Per la Cina, Taiwan rappresenta una provincia ribelle da conquistare nuovamente, anche mediante l’uso delle armi. Qualora dovesse sferrare un attacco, la Tsmc ha dichiarato che interromperà la produzione di chip, causando un grande disordine economico.
Era solo di qualche giorno fa la notizia della fine della crisi dei microchip. E ora, con l’ipotetica invasione di Taiwan - il Paese dove ha sede la più grande azienda produttrice mondiale -, tutto rischia di essere messo nuovamente in discussione.
I microchip sono indispensabili per ogni sorta di tecnologia: auto, computer, smartphone; e con gli stop imposti dalla pandemia, i cicli produttivi erano già stati messi altamente in crisi.

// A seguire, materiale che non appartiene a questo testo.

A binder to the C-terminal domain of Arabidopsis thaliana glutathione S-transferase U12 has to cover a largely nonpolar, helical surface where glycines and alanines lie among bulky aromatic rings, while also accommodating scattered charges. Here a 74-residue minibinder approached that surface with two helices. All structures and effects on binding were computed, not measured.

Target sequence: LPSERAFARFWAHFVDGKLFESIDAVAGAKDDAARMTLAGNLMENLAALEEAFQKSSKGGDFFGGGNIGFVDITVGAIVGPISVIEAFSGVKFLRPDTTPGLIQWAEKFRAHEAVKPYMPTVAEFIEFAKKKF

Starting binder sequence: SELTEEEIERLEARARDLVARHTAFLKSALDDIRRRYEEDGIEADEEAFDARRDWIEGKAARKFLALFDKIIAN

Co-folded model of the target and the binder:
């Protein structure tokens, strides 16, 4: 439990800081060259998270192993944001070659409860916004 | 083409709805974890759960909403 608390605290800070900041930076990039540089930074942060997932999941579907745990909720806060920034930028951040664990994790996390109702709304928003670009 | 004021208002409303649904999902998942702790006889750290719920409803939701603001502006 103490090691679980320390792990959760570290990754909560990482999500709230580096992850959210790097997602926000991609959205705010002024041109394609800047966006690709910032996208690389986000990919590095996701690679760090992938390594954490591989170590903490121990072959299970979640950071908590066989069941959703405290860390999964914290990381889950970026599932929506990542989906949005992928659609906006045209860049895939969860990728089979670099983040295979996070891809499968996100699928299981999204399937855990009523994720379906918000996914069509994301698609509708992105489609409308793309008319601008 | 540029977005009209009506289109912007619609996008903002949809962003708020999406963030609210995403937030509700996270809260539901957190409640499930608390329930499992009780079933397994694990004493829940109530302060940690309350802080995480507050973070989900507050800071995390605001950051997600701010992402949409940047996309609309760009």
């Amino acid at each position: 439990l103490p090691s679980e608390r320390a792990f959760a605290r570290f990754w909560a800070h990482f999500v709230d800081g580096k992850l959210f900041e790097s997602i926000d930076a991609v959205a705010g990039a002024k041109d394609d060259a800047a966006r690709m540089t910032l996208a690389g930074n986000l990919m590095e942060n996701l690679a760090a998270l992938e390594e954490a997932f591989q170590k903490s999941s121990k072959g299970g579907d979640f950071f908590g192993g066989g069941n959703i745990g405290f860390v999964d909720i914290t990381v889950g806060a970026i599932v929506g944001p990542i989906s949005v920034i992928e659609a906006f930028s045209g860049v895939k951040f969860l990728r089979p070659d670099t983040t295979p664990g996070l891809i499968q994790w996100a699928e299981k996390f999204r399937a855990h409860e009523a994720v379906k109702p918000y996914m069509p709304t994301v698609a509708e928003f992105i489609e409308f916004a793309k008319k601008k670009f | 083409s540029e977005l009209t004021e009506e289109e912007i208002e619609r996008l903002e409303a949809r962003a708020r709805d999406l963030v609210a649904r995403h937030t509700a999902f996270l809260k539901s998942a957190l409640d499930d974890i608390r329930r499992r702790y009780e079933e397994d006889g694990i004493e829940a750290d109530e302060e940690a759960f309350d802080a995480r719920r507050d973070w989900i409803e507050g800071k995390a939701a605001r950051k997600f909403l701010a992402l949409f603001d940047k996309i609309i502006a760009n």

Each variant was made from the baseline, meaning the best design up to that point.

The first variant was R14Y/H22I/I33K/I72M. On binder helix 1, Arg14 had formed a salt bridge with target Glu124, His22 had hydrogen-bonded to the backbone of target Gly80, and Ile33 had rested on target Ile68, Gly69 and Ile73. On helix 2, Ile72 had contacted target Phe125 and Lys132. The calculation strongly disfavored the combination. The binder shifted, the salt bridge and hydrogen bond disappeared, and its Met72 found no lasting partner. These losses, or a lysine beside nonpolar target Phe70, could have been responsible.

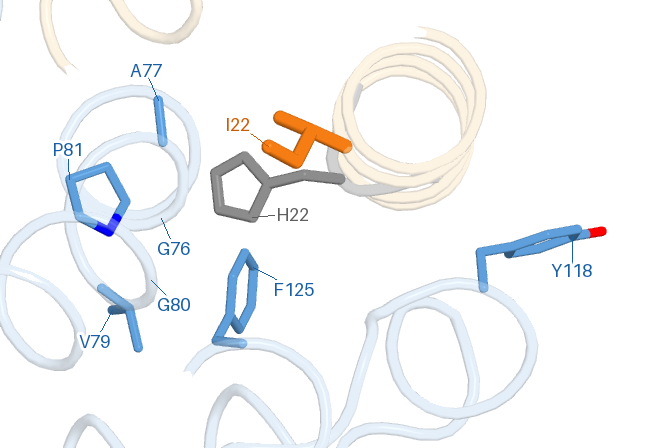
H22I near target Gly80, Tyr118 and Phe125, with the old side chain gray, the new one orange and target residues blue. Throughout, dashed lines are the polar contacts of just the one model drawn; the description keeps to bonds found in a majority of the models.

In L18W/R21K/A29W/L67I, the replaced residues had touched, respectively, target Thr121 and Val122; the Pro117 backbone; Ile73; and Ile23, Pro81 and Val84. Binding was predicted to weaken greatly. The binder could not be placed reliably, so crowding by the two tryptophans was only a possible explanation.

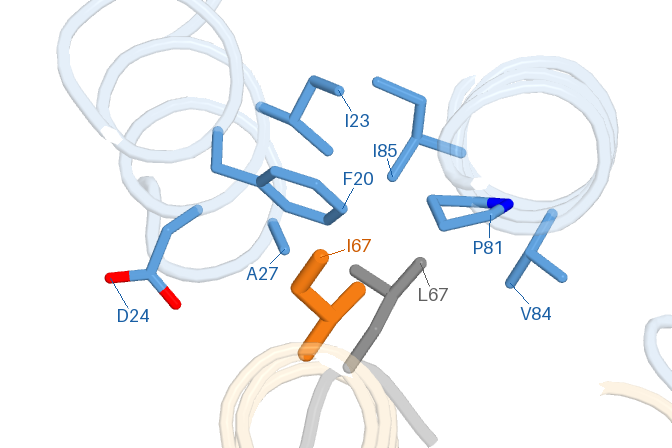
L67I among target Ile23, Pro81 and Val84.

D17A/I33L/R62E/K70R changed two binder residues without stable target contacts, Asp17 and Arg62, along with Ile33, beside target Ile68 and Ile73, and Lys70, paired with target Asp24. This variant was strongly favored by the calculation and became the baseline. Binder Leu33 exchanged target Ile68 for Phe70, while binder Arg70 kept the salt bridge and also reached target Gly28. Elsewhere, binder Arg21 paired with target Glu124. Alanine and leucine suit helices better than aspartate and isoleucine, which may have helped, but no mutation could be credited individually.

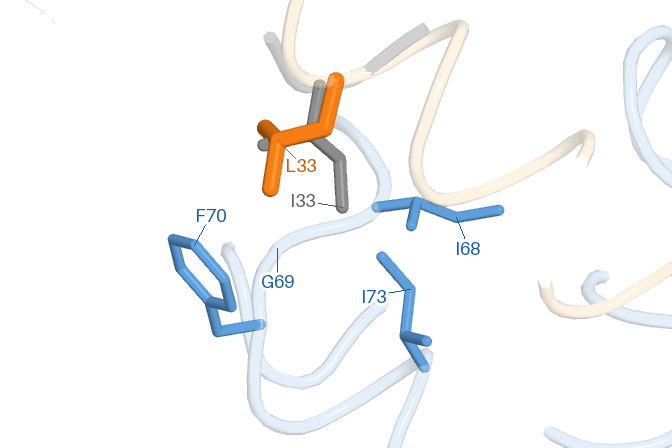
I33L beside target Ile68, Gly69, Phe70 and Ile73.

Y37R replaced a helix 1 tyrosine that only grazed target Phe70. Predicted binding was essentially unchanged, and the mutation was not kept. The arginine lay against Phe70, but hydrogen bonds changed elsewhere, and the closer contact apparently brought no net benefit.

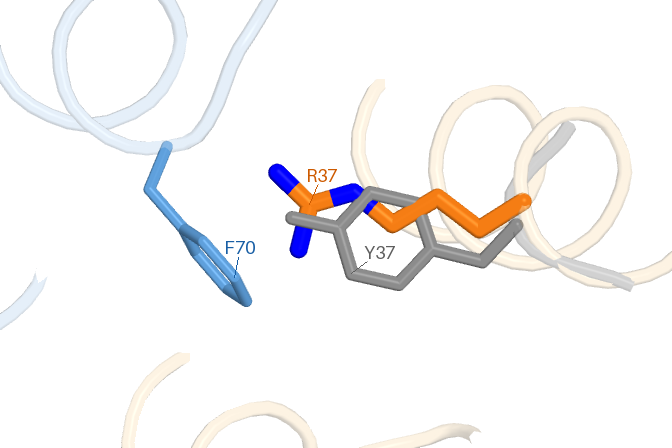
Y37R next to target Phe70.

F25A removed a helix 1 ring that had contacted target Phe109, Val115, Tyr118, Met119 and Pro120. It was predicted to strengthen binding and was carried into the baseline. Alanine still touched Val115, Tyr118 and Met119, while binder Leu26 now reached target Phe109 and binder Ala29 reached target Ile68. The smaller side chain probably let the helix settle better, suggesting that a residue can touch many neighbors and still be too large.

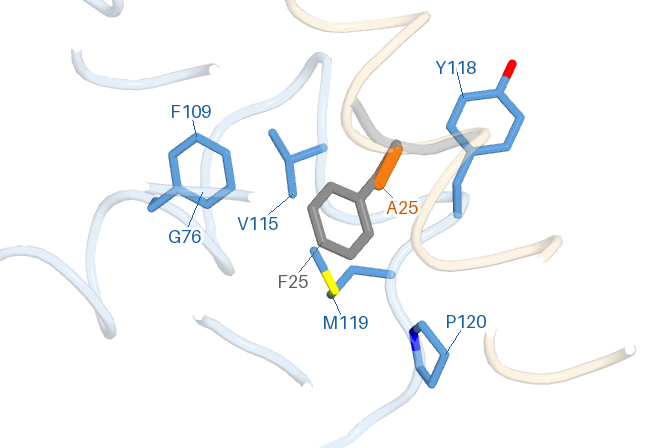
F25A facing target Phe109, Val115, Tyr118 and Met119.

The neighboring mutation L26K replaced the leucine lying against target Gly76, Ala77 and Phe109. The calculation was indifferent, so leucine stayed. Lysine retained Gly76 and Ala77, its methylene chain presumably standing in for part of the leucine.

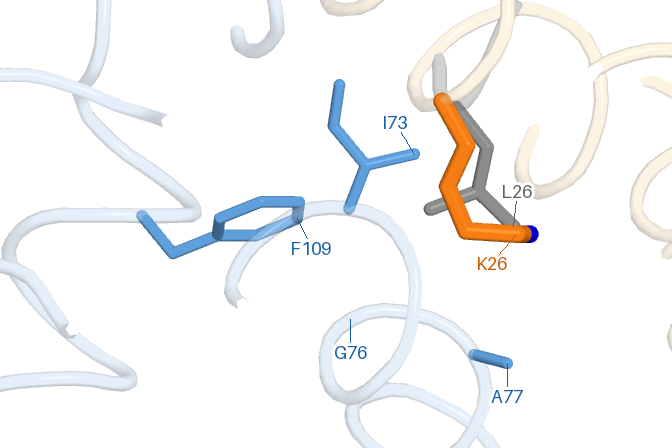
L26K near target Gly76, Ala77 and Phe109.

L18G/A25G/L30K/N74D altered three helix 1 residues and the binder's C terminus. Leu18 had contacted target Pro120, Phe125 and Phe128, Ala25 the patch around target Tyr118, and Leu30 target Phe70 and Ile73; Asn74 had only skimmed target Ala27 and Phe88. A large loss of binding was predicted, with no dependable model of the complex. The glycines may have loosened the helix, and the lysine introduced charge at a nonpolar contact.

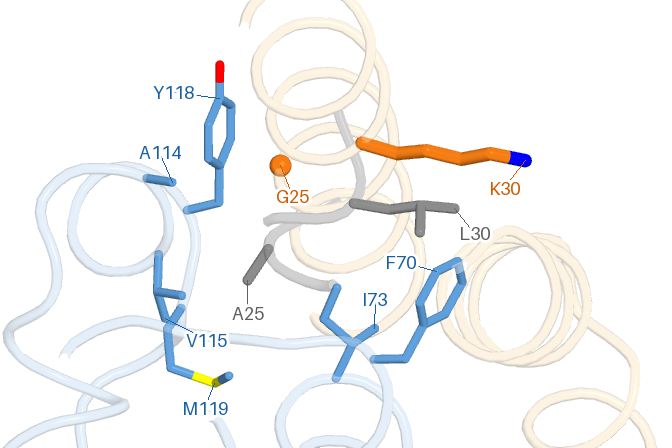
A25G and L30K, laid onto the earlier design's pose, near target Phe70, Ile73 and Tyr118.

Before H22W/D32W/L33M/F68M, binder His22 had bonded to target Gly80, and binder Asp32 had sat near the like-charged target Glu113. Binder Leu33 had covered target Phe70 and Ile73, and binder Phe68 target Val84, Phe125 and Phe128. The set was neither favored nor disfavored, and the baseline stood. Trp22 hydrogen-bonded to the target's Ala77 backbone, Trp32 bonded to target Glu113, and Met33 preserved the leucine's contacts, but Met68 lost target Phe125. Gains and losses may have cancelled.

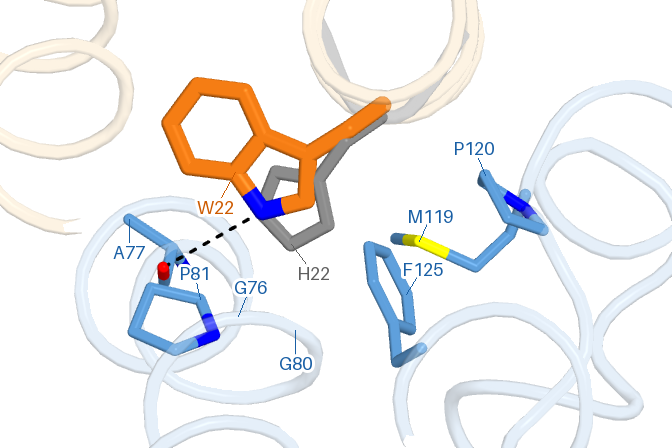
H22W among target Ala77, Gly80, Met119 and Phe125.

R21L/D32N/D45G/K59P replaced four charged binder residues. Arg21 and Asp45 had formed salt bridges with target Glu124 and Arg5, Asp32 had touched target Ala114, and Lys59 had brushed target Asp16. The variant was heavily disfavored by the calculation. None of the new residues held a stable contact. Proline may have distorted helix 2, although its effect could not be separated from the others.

Le conseguenze sono ricadute sui consumatori, con consegne dei prodotti ritardate di oltre un anno. La situazione aveva spinto, poi, diversi Paesi a finanziare le aziende che ora, paradossalmente, presentano un surplus di semiconduttori.
Produzione esagerata?
Loo scorso mese di luglio, l’azienda Taiwan Semiconductor Manufacturing Company Ltd (Tsmc), il primo produttore mondiale di microchip, aveva annunciato profitti record con un aumento del 76,4% su base annua per il periodo aprile-giugno.
Se la Cina invade Taiwan
Se fino all’altro giorno, il mercato mondiale si vedeva costretto a ridurre la domanda, nel giro di poche ore, con l’arrivo di Nancy Pelosi a Taipei, la situazione si è rovesciata. Spingendo le tensioni tra l’isola autonoma e Pechino sempre più alle stelle: per la Cina, Tawain rappresenta una provincia ribelle, da riconquistare a tutti i costi, anche con l’uso delle armi. E nel caso in cui decidesse di invaderla, la Tsmc, che controlla il 52% del mercato mondiale, bloccherebbe la sua attività, generando «un grande disordine economico».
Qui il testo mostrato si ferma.